With the support of Breathe Cities, Johannesburg is developing a Clean Air Action Plan that aligns with its broader climate resilience strategies.
While specific activities are still underway, Clean Air Fund confirms that the initiative is helping the city integrate pollution control into climate adaptation efforts.
This city-level alignment, where clean air becomes part of broader resilience planning, reflects the multifaceted value of air quality investments.
Not only do they improve health, but they also reduce greenhouse gas emissions, increase urban livability, and make infrastructure more inclusive.
Why Air Quality Data Matters
One of the major obstacles facing African cities is the absence of reliable air quality data.
In many places, monitoring is sporadic, outdated, or absent.
Without data, policymakers struggle to understand the scale of the problem, let alone justify targeted interventions.
Breathe Cities responds to this gap by funding low-cost sensor networks, helping local authorities build open-data platforms, and providing technical training on interpreting and using air quality data.
As the Bloomberg report explains:
“Reliable data is essential to help policymakers understand the scale of the problem and target the most effective interventions.” (Bloomberg Philanthropies Annual Report 2024–2025)
This approach ensures that air pollution control strategies are not based on guesswork but are grounded in real-time environmental monitoring and epidemiological evidence.
Urban Design and Public Health: A Shared Future
Beyond data and sensors, Breathe Cities encourages a deeper transformation: treating urban planning as a public health intervention.
The initiative promotes the integration of clean air considerations into transport, housing, and waste management.
For instance, cities are encouraged to rethink traffic patterns to reduce congestion, improve public transport options, expand green spaces that trap pollutants, and discourage open waste burning.
These interventions have broad ripple effects.
Reducing air pollution leads to fewer hospital visits, improved cognitive performance in children, increased worker productivity, and lower healthcare costs.
It also contributes to the mitigation of noncommunicable diseases such as asthma, heart disease, and stroke.
Bloomberg Philanthropies’ broader health portfolio, which includes global initiatives on tobacco control, obesity prevention, and road safety, complements the clean air effort by targeting common risk factors.

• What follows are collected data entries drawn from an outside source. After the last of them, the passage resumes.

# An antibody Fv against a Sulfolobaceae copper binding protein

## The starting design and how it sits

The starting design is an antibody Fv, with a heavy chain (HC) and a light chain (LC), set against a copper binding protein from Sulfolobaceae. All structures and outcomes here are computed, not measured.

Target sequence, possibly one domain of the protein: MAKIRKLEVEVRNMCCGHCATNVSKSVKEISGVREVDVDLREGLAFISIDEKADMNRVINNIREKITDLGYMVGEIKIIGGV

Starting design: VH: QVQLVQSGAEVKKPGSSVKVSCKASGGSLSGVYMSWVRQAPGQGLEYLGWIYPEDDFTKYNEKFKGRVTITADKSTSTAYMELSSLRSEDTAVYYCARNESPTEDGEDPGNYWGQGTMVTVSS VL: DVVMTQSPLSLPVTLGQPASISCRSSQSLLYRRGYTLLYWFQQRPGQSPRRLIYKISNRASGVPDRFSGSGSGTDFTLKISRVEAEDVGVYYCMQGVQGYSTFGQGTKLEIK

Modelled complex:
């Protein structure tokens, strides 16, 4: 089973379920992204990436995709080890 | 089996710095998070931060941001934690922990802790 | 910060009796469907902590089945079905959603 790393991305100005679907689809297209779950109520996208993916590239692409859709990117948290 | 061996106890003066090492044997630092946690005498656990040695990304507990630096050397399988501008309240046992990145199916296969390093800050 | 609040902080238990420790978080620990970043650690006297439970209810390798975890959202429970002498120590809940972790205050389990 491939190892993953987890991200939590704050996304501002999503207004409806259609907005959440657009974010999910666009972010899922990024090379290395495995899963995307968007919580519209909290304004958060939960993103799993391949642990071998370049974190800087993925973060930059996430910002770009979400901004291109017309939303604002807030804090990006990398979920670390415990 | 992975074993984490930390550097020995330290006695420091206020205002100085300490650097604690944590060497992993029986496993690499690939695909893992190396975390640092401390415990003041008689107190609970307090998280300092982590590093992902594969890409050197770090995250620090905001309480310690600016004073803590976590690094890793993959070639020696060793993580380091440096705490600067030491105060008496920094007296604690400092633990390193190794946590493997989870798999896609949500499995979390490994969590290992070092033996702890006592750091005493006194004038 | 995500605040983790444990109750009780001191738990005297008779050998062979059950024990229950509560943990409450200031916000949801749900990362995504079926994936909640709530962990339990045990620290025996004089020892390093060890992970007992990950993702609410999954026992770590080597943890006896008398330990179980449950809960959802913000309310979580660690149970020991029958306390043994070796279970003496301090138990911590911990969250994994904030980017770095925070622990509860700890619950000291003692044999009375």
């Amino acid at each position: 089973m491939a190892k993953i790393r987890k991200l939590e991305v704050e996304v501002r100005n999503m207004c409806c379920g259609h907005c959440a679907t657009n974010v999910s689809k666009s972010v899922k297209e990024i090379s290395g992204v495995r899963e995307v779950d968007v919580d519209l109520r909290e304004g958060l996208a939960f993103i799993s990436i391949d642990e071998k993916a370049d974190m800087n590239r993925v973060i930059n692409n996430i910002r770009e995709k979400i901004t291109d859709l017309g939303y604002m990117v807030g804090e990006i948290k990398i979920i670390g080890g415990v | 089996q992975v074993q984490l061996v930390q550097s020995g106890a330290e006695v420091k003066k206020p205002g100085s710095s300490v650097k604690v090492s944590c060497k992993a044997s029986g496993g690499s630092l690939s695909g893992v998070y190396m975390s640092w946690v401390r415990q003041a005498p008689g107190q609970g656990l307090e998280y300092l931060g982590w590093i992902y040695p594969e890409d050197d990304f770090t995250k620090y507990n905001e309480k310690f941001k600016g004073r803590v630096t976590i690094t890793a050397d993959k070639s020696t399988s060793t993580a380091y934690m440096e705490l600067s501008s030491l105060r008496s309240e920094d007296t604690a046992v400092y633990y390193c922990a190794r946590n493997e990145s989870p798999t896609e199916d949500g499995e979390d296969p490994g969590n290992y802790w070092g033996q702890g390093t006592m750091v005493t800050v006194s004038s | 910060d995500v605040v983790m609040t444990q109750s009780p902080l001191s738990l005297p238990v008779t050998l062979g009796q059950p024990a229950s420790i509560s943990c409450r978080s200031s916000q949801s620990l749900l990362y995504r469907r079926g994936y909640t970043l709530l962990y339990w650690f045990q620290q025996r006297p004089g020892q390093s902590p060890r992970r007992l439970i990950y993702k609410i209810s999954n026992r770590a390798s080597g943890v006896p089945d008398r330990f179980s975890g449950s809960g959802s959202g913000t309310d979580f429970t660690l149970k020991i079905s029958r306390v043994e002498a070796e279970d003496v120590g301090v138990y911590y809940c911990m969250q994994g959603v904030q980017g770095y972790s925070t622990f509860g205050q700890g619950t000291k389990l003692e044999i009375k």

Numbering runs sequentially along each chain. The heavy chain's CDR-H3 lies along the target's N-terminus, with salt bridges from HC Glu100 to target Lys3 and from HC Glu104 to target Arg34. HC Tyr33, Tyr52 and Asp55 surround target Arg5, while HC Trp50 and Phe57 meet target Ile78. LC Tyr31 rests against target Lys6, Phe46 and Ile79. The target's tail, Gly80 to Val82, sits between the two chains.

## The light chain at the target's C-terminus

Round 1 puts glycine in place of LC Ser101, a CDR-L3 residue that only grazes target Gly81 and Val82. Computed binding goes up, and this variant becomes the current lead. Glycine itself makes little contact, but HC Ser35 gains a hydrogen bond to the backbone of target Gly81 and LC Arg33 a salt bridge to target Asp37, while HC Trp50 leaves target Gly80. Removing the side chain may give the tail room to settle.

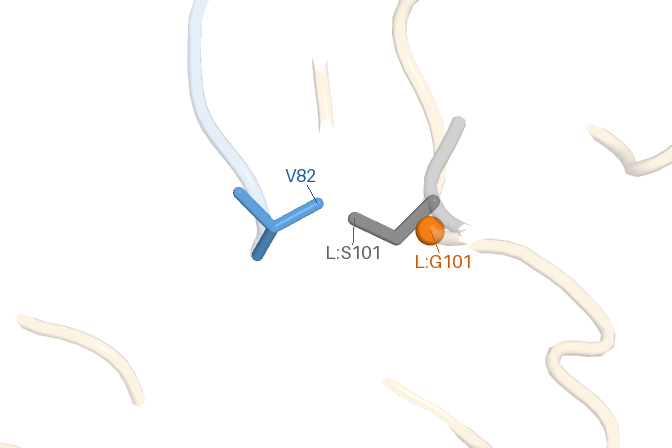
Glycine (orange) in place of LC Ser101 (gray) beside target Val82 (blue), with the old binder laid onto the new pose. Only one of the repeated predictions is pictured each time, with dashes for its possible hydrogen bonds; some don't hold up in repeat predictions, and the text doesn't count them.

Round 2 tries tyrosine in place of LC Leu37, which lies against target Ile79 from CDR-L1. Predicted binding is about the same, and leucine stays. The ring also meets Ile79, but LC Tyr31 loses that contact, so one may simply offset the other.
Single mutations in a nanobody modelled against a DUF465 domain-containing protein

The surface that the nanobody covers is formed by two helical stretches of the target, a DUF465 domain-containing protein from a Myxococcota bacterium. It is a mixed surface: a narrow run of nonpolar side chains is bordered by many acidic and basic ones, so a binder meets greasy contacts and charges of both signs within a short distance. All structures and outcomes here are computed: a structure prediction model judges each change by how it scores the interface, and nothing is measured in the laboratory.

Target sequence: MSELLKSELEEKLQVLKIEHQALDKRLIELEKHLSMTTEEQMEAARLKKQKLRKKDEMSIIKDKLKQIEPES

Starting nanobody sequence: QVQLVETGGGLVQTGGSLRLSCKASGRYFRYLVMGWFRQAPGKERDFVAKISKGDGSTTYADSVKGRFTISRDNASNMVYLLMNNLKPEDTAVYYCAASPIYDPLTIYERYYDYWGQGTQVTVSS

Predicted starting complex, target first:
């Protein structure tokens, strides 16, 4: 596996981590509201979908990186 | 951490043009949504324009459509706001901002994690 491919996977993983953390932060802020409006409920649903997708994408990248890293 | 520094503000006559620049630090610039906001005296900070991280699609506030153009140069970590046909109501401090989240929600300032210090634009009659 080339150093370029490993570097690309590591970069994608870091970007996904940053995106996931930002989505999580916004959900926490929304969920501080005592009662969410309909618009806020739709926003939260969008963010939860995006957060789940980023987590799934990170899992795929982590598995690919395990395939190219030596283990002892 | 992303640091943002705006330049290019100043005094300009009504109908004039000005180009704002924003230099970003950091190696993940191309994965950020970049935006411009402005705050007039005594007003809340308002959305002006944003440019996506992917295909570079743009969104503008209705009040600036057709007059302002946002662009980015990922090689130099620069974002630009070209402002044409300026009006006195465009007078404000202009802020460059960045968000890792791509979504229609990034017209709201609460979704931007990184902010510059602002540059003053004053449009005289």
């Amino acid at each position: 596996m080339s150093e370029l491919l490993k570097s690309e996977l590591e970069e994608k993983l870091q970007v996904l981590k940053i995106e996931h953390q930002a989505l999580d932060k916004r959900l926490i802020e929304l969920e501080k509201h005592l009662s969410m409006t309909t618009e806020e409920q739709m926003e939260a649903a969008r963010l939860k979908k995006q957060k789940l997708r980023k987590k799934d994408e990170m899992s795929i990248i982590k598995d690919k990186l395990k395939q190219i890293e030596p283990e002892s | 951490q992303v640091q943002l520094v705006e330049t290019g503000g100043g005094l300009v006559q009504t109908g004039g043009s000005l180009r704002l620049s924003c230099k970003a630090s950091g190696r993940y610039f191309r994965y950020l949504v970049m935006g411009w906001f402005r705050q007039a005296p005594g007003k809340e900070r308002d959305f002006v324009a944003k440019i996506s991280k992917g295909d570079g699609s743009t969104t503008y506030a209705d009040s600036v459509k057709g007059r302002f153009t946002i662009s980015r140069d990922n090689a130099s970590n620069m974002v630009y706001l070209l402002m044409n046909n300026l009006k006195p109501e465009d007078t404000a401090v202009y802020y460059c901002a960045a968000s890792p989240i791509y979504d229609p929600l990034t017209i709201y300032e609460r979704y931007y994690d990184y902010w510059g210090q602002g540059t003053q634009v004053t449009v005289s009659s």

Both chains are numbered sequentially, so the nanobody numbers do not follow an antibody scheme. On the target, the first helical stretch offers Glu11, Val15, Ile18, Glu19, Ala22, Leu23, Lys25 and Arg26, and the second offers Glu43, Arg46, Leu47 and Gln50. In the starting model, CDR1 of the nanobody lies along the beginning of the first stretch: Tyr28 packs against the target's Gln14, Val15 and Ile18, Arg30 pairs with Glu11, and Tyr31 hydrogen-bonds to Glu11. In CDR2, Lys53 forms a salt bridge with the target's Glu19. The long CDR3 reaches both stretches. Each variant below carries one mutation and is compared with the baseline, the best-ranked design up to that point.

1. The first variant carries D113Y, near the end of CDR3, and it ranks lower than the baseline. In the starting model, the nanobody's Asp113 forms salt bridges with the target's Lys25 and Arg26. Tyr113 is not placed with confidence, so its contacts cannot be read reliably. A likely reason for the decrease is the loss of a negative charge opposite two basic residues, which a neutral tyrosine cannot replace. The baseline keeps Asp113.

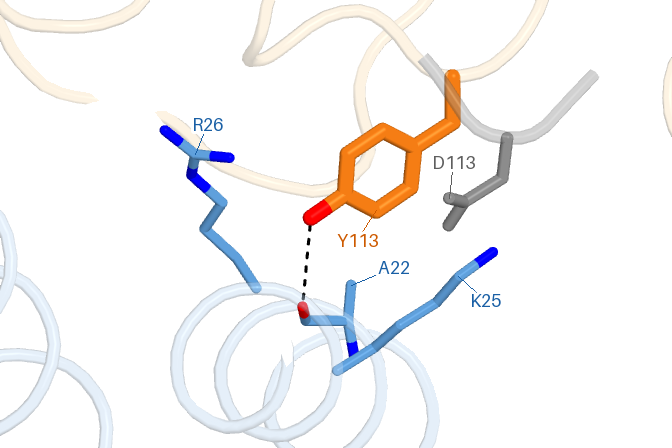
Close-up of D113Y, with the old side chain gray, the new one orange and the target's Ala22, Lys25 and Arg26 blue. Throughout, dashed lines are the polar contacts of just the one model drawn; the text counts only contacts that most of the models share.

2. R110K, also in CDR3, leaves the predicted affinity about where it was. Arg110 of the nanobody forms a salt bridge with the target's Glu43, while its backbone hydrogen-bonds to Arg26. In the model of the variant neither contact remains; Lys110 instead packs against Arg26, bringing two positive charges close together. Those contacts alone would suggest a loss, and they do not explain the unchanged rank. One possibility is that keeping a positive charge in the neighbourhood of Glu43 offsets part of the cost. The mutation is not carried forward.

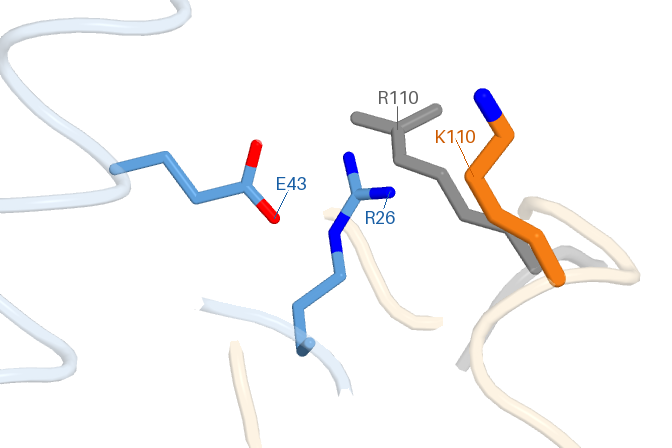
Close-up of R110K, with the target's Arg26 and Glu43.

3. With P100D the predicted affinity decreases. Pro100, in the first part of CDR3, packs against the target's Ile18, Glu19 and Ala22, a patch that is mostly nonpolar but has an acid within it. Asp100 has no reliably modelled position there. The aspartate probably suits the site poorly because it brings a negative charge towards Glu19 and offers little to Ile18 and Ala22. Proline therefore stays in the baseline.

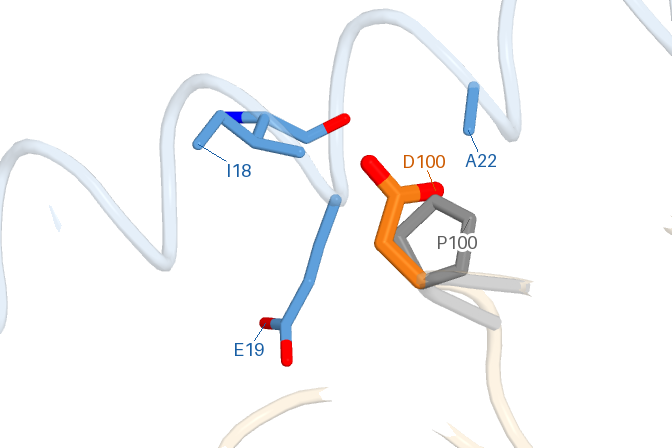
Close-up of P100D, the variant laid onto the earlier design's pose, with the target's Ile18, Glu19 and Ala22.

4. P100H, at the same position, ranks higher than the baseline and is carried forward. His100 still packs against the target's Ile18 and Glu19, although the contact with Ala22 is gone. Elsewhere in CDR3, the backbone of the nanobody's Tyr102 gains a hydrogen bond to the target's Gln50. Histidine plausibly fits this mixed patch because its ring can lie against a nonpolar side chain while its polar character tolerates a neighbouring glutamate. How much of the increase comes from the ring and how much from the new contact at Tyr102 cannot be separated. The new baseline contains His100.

Long-Term Vision and Measurable Impact
Because the African cities joined Breathe Cities only recently, measurable impacts from these efforts are not yet fully available.
However, in other cities globally, Breathe Cities has already helped enact vehicle emissions regulations, establish low-emission zones, and expand public access to air quality information.
What sets this model apart is its emphasis on sustained engagement.
Rather than one-off projects, Breathe Cities fosters long-term partnerships between global funders and local governments.
By doing so, it builds institutional capacity that remains even after external funding concludes. Importantly, the program encourages peer learning.
Participating cities share experiences and best practices through C40’s urban network, enabling African cities like Nairobi, Accra, and Johannesburg to learn from counterparts in Warsaw, Jakarta, and London.
Breathing Room for the Future
As Africa’s urban population continues to grow, the stakes for clean air are only getting higher.
Projections show that by 2050, over 60% of Africans will live in cities.
Without deliberate investments in clean air policies today, millions more could face avoidable health risks tomorrow.
The Breathe Cities initiative offers a model for what effective, city-led air pollution control can look like: data-driven, politically supported, locally grounded, and globally networked.
“Our work in cities is focused on data-driven, health-centered strategies that can be scaled,” the Bloomberg Philanthropies report affirms.
In an era of compounding health and climate crises, cities that prioritize clean air aren’t just protecting their skies; they’re protecting their people.